As I Was Saying is a forum for a variety of perspectives to foster faith-related conversations among our readers with the goal of mutual learning, even in disagreement. Apart from articles written by editorial staff, these perspectives do not necessarily reflect the views of The Banner.
Having grown up as a favorite child in the family and an over-achieving student in school, I have depended on others’ approval. Coming to Christ reoriented my identity as a child of God, but the “pleaser” identity still lurked.
In the early years after my conversion, I opened up to others in church and cared deeply about what they thought of me. I rarely said no to tasks requested of me at church. I yearned for the approval of my pastor. This gradually became the comfort zone of my newfound Christian identity. So along the way, without knowing it, my inexhaustible need for affirmation from church members has almost become an addiction.
Recently, I have needed to speak up against abuse of power in the church, and quickly, I was brought face-to-face with this long-held pleaser identity of mine. In circumstances that require truth-telling, I found it most difficult to overcome this old tendency.

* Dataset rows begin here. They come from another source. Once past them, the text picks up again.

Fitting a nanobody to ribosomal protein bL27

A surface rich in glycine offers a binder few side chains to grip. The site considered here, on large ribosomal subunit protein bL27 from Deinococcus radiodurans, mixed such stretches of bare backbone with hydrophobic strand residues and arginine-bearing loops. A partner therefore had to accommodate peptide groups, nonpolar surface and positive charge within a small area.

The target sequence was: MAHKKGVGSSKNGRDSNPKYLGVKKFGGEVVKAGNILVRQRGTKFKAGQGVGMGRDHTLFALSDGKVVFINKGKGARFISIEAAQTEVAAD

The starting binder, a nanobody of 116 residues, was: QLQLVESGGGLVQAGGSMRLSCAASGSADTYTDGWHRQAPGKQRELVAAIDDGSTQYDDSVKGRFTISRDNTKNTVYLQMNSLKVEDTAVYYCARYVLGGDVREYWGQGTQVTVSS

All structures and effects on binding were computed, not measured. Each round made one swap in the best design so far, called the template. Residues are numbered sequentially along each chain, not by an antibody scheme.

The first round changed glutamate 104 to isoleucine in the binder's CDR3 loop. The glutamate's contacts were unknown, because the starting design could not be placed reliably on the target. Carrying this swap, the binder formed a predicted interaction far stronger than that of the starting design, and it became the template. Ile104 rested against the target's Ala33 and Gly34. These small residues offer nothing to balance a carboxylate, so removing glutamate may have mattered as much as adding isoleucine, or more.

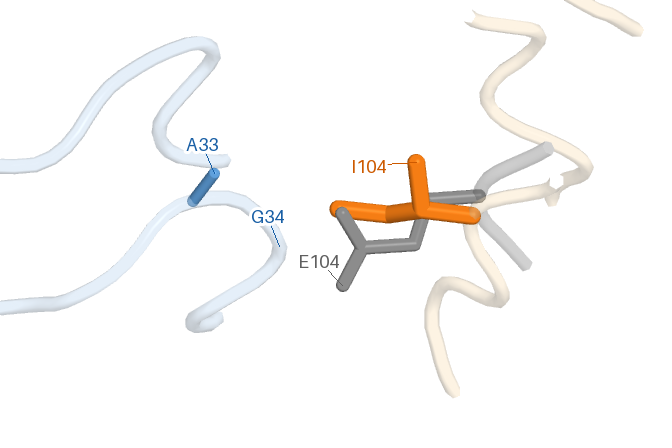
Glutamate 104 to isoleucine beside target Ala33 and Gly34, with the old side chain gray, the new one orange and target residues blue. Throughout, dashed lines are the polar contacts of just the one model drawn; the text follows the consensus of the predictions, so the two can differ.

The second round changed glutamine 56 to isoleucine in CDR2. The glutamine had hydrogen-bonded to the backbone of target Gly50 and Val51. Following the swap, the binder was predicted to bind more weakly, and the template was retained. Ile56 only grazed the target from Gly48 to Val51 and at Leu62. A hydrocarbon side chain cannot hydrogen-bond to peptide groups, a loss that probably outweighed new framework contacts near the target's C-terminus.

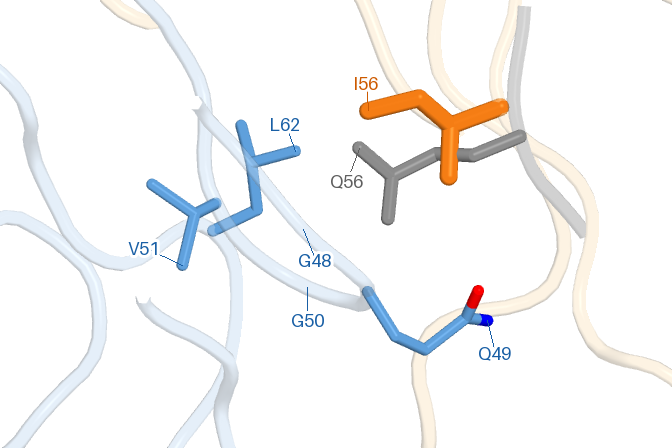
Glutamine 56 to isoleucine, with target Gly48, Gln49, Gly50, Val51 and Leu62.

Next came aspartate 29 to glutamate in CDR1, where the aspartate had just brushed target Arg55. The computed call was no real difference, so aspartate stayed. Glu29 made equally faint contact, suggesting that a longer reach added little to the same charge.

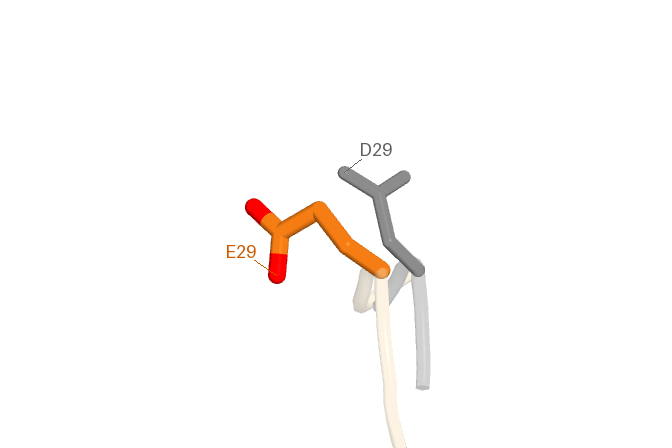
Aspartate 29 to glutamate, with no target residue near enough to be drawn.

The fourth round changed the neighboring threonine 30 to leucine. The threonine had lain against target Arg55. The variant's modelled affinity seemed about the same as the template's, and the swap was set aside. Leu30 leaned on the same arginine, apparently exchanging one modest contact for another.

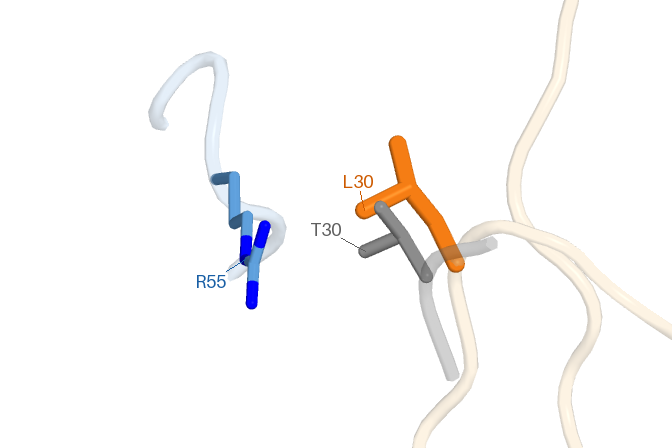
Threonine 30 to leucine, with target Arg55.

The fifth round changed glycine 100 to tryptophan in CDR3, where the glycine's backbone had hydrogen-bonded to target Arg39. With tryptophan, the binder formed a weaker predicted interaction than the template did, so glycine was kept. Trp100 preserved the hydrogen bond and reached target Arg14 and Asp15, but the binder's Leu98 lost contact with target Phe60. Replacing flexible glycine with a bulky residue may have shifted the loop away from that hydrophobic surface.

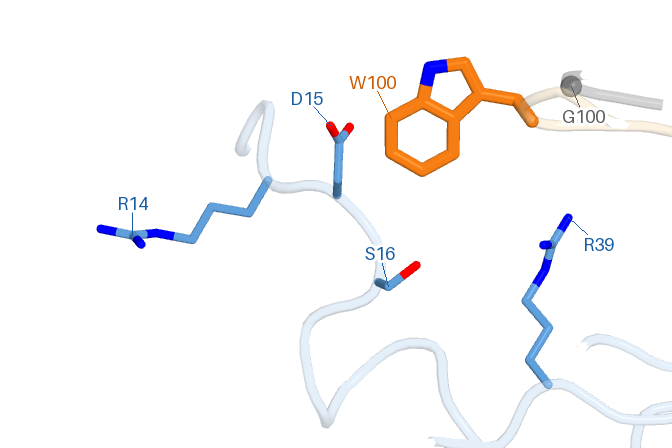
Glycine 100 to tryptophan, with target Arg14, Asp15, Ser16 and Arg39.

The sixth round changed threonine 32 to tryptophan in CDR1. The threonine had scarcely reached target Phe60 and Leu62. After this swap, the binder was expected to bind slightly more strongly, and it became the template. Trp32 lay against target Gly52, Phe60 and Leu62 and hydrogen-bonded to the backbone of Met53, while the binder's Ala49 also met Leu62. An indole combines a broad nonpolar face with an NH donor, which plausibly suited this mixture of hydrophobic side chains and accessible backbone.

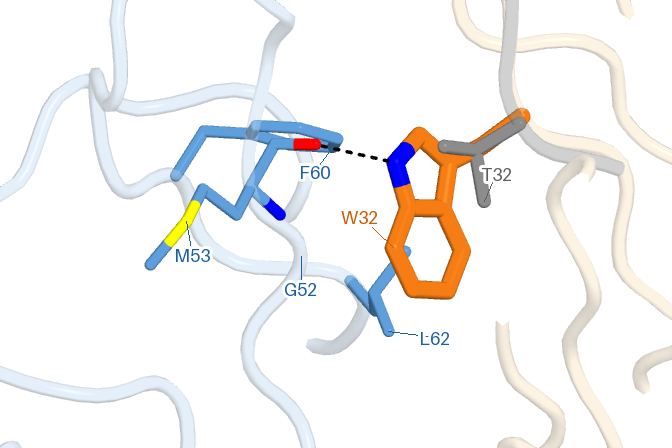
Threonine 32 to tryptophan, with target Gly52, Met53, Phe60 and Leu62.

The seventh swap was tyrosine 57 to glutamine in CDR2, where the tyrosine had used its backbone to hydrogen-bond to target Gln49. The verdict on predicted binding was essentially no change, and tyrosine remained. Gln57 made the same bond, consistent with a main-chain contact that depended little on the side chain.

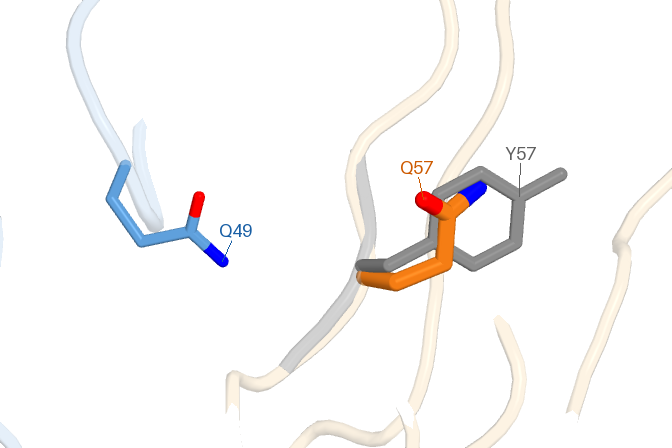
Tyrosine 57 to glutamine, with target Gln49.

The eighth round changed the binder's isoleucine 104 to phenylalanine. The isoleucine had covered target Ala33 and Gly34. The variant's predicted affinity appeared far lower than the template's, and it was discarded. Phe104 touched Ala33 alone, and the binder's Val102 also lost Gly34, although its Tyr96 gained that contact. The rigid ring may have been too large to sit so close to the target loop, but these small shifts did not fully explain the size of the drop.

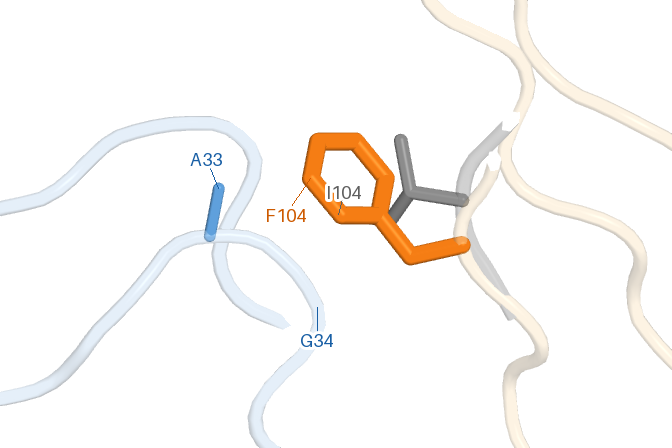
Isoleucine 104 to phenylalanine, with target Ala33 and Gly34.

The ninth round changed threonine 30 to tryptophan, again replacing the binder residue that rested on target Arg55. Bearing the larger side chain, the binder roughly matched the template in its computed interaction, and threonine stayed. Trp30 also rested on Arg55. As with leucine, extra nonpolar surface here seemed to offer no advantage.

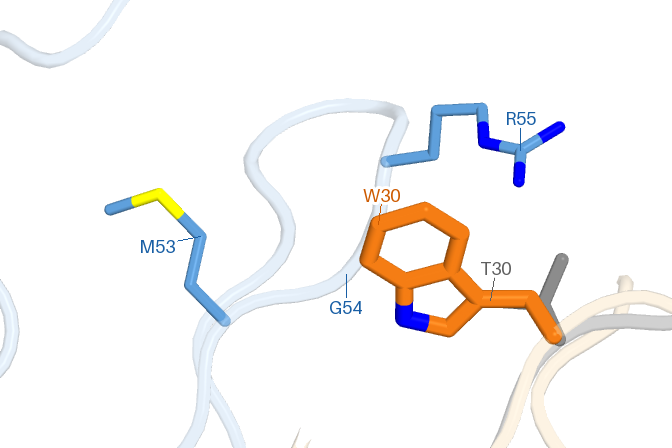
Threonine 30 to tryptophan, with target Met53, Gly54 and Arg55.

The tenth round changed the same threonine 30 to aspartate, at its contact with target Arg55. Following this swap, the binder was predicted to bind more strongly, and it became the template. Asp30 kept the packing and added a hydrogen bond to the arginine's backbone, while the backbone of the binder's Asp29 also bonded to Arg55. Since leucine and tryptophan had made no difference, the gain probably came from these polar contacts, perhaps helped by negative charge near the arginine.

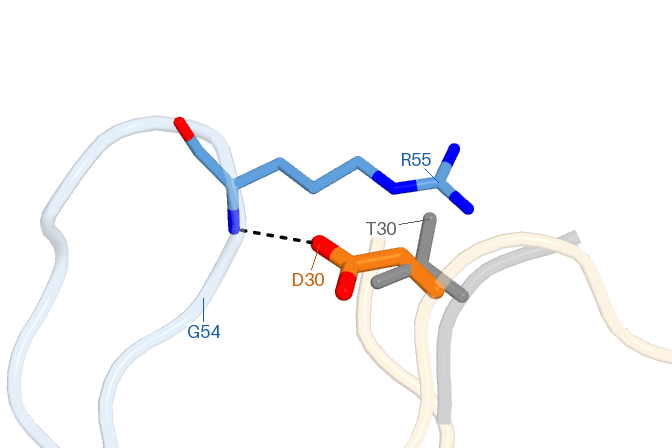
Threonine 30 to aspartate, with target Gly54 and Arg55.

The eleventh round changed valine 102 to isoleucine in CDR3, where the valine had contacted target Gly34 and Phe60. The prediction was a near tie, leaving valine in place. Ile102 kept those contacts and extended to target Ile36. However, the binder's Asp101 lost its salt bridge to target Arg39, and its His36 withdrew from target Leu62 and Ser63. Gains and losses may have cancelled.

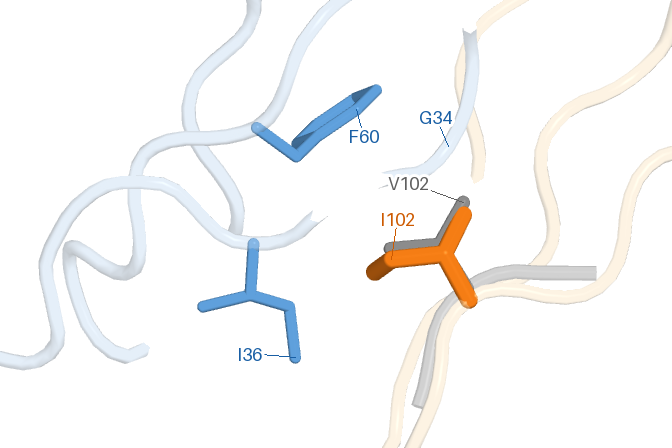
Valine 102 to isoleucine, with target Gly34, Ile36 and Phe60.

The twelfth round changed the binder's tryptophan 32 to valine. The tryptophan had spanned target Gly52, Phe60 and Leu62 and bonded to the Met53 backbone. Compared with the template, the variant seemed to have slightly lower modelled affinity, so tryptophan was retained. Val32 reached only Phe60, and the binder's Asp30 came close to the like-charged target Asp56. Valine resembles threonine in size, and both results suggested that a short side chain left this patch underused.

I feared saying no in church. I feared people’s disapproval. I feared being seen as a divisive element to Christian unity. Such a fear can become debilitating. As I looked into the inner abyss of my soul, I saw an unfree self, chained together with an old friend, the pleaser identity.
In many moments of private meditations, I often thought of Shakespeare’s King Lear. In this famous tragedy, the youngest daughter Cordelia refused to proclaim her love for the father just to get her part of the kingdom. Contrary to her two elderly sisters who boasted and bragged about their love for King Lear, Cordelia chose to remain silent. She refused to please her father just to get the inheritance.

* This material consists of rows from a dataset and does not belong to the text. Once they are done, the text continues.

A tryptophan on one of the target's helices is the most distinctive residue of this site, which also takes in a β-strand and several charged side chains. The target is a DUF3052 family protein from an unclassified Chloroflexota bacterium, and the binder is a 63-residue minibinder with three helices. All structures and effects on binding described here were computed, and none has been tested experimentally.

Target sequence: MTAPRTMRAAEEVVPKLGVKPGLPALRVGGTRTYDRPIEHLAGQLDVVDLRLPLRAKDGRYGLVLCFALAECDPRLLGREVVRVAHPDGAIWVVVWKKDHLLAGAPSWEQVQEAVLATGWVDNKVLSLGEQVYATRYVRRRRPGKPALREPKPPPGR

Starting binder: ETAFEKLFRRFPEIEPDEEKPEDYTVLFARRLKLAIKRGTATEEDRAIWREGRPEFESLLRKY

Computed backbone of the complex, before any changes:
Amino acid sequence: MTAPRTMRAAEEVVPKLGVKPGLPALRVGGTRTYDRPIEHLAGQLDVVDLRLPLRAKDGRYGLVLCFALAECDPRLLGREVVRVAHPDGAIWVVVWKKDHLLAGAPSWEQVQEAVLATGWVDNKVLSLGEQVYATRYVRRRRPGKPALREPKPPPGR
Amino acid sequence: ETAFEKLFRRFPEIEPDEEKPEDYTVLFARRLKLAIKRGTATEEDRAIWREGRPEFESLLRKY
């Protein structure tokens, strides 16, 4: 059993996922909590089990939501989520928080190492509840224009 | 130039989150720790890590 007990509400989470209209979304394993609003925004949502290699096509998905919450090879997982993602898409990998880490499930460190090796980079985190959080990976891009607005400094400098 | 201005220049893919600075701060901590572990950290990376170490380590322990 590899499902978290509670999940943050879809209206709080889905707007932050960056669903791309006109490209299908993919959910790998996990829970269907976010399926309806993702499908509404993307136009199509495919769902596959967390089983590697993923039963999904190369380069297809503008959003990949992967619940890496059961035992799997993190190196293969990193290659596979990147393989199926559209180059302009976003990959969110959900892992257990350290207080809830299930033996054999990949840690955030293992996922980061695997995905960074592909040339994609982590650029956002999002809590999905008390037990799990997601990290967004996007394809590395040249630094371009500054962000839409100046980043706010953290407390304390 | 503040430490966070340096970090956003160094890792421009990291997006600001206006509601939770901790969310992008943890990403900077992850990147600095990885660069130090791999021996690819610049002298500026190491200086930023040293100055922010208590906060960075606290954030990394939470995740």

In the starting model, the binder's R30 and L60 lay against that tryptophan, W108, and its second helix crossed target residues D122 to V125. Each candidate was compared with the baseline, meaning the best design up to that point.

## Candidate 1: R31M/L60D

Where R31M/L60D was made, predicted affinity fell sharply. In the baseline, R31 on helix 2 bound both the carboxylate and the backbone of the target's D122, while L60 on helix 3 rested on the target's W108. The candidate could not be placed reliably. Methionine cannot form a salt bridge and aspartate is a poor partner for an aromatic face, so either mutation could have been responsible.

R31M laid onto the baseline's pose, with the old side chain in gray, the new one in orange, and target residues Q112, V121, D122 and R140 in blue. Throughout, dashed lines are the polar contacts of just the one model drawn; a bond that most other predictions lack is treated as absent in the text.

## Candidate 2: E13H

Cordelia refused to be a pleaser, even though her love for King Lear was later proven to be most authentic. In fact, it was in that moment of refusal that she was guarding the authenticity of her love. She also refused to go along with others’ expectations. By doing that, she was guarding her free self.

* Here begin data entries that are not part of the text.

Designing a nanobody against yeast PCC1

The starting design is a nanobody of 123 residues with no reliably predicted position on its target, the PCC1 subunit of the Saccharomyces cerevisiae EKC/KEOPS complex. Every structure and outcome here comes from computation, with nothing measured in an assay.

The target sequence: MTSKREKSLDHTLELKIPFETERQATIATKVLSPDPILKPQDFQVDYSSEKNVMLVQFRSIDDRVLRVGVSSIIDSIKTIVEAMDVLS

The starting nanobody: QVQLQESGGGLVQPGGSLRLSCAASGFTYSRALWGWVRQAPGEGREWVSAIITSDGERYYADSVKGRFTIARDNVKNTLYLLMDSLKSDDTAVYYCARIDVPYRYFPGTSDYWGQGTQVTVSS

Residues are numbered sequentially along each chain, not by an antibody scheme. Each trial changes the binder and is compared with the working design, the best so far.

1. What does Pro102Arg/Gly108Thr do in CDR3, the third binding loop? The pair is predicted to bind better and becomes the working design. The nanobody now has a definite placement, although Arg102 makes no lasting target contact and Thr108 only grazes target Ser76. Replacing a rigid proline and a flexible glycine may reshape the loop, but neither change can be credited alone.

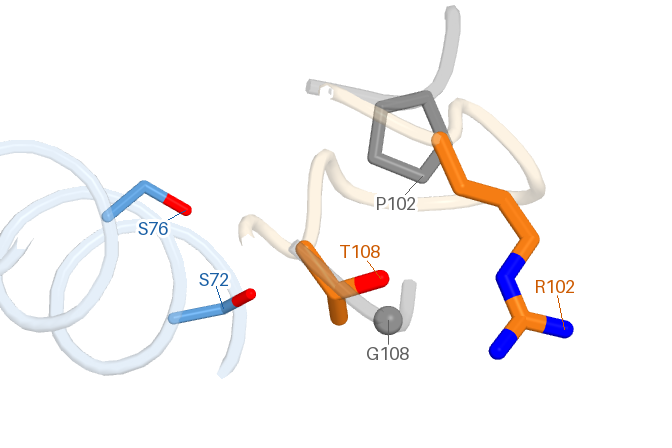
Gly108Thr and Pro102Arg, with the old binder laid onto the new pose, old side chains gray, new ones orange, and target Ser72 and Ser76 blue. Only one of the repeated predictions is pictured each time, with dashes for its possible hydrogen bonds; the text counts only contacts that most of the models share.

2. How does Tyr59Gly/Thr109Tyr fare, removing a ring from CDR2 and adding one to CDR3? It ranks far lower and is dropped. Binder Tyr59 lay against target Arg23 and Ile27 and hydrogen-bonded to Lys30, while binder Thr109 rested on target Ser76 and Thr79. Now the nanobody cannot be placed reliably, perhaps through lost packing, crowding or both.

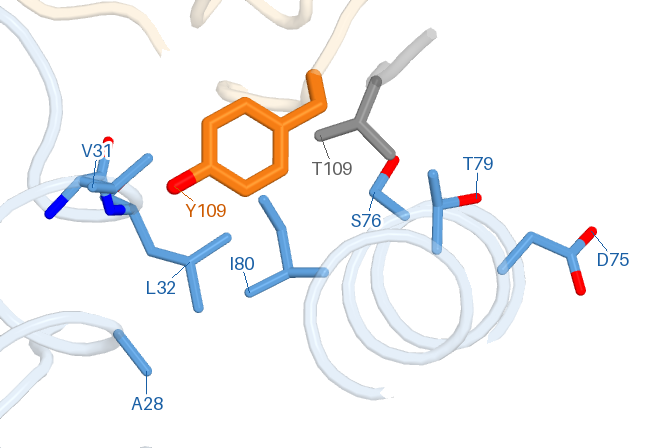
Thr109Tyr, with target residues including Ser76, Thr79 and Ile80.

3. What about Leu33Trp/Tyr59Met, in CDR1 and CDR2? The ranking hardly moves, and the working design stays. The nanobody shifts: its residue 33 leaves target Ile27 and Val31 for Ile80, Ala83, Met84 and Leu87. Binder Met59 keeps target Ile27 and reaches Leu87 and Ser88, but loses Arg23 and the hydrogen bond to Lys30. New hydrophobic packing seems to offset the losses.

Likewise, overcoming the pleaser identity is part of spiritual formation as a Christian matures toward his or her authentic and free self.
God puts us in situations where we have to let go of the pleaser identity. When churches enter into a phase of spiritual darkness where lies and falsehood spread wide, there is a temptation to succumb to it. I think of many #MeToo and #ChurchToo moments in the past year where silence often was the result of church members avoiding offending those in close-knit social networks and those in power.
The desire for external display of Christian unity might even contribute to the rise of such a pleaser identity among church members. As a result, most ironically, Christian groups today have become both controversy-adverse and controversy-laden. Or maybe it is because Christians tend to be too complicit in situations that require truth-telling and letting go of the need to please in the first place.
Sometimes we also need to rethink how we try to please God. Having seen many examples of excessive display of Christian devotion despite unethical practices, I became more alert. I say this as a personal struggle, not as a cynic.
And I do not attempt to generalize to everyone. Those excessive displays can be honest. In scripture, even David shouted, “Lord, I love you,” so passionately in the Psalms. He also danced like a child while expressing his love of God in public, despite the mocking of his own wife.
To me, what the pleaser identity brings about, either on a personal level or a collective level, is also about the intricate combination of our assured identity in Christ and a sense of constant restlessness in our spiritual journey. Both are realities in our human journey of wading through trials that test out our authenticity and faithfulness to God.